Les preuves n’existent toujours pas

Quoi qu’il en soit, même en matière de charge virale ou pour quoi que ce soit d’autre, l’étude ne constitue pas la moindre preuve. Rappelons qu’à un échantillonnage extrêmement minime (les résultats de 38 personnes, puisque 4 ont été exclues de l’essai en cours de route) et à l’absence de randomisation (il y a donc des biais), il faut ajouter divers autres défauts de protocole : il annonce notamment un suivi jusqu’à 7 jours et jusqu’à 14 jours, alors que l’interprétation des résultats s’arrête à 6 jours, sans justification, sans non plus préciser à quel stade de la maladie l’étude démarre. Par ailleurs, ce critère biologique choisi à la place du critère clinique n’a que peu d’intérêt médical pour évaluer l’efficacité d’un traitement. Aucun résultat tiré de cette étude ne peut être considéré comme significatif.

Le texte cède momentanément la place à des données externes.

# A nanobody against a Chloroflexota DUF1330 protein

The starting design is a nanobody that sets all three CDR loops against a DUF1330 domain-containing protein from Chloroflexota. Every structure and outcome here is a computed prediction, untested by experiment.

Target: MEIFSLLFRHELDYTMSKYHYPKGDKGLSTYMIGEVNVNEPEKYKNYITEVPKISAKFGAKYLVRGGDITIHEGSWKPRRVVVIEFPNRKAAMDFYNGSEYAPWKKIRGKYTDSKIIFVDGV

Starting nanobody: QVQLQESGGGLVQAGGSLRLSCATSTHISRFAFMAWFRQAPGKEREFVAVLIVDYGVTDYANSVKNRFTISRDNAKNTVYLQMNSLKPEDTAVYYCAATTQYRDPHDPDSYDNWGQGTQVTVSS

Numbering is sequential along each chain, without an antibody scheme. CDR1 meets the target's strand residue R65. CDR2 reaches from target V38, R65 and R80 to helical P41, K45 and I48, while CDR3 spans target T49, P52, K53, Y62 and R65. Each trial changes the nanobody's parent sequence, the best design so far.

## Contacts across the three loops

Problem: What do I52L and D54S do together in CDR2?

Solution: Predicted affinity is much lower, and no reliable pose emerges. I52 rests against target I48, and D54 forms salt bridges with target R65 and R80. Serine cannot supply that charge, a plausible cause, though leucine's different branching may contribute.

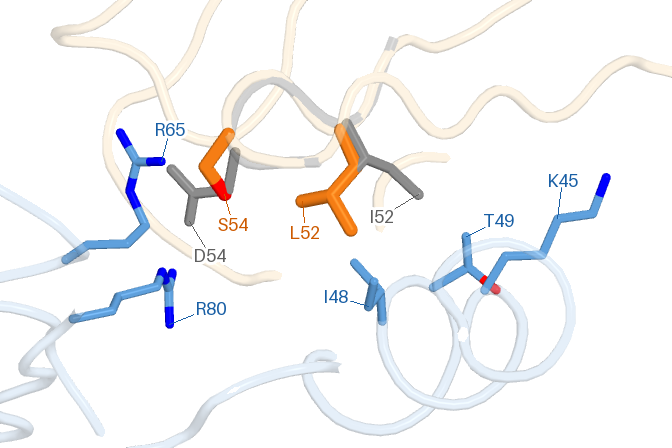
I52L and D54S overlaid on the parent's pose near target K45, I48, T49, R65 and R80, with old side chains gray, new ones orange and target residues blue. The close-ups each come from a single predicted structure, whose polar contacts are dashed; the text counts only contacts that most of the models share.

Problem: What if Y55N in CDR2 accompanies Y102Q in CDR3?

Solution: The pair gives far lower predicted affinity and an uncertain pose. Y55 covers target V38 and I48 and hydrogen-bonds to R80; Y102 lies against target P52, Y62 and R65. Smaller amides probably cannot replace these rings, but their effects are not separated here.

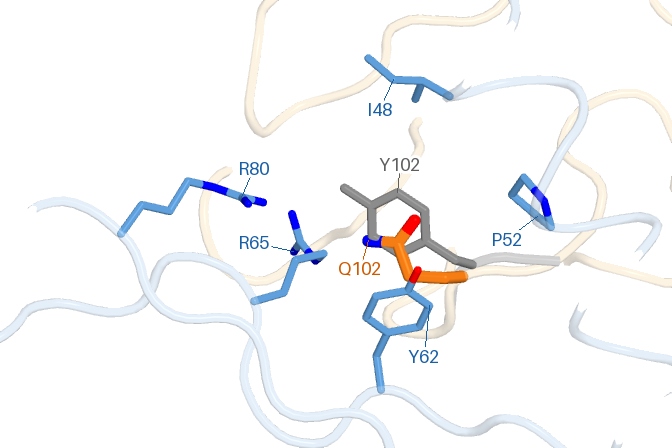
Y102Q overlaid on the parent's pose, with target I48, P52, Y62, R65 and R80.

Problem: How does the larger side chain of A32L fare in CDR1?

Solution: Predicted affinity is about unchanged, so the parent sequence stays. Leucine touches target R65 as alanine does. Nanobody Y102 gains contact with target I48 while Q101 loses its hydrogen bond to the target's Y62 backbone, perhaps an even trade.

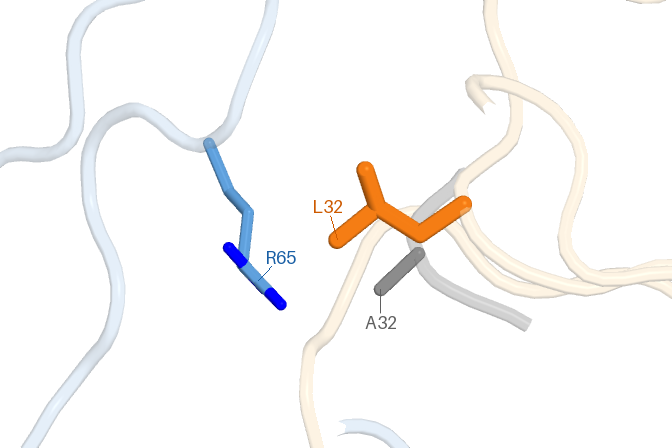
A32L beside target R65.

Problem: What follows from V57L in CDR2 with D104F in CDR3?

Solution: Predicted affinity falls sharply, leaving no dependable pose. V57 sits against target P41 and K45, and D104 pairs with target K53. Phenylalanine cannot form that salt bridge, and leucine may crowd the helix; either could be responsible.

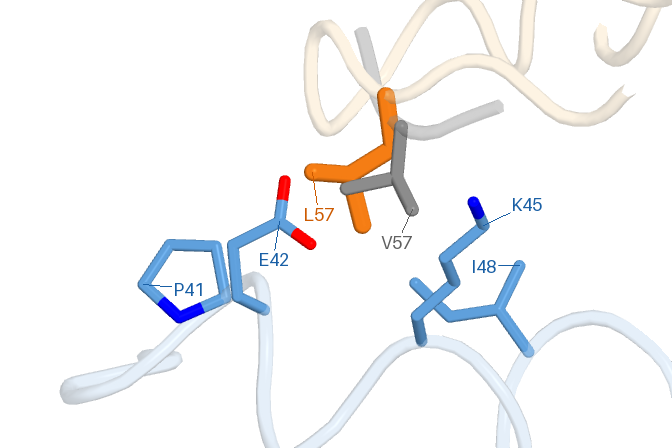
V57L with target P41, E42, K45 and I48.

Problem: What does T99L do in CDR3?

Les études solides, réalisées avec des centaines de patients et une méthode rigoureuse, sont nombreuses à avoir prouvé une inefficacité, dans Nature, dans Annals of Internal Medecine, dans le New England Journal of Medecine (où une seconde étude montre aussi l’inefficacité du traitement en prophylaxie). En juillet 2020, l’épidémiologiste Thibaut Fiolet avait réalisé un tableau résumant les études principales sur le sujet, où l’on peut voir que la tendance écrasante à l’absence de preuves d’une utilité de l’hydroxychloroquine. Cela s’est encore confirmé en août 2020, avec une étude parue dans Clinical Microbiology and Infection attestant de l’inefficacité et même de la dangerosité d’un traitement basé sur l’hydroxychloroquine associée à l’azithromycine.

Pour toutes ces raisons, depuis la mi-2020, il n’y a plus vraiment de débat dans la communauté scientifique, en dehors de l’IHU qui défend sa position de manière plus politique que médicale. D’où l’importance de cette petite phrase, qui ressemble à un retournement de veste à demi-mot tout en maintenant une ambiguïté.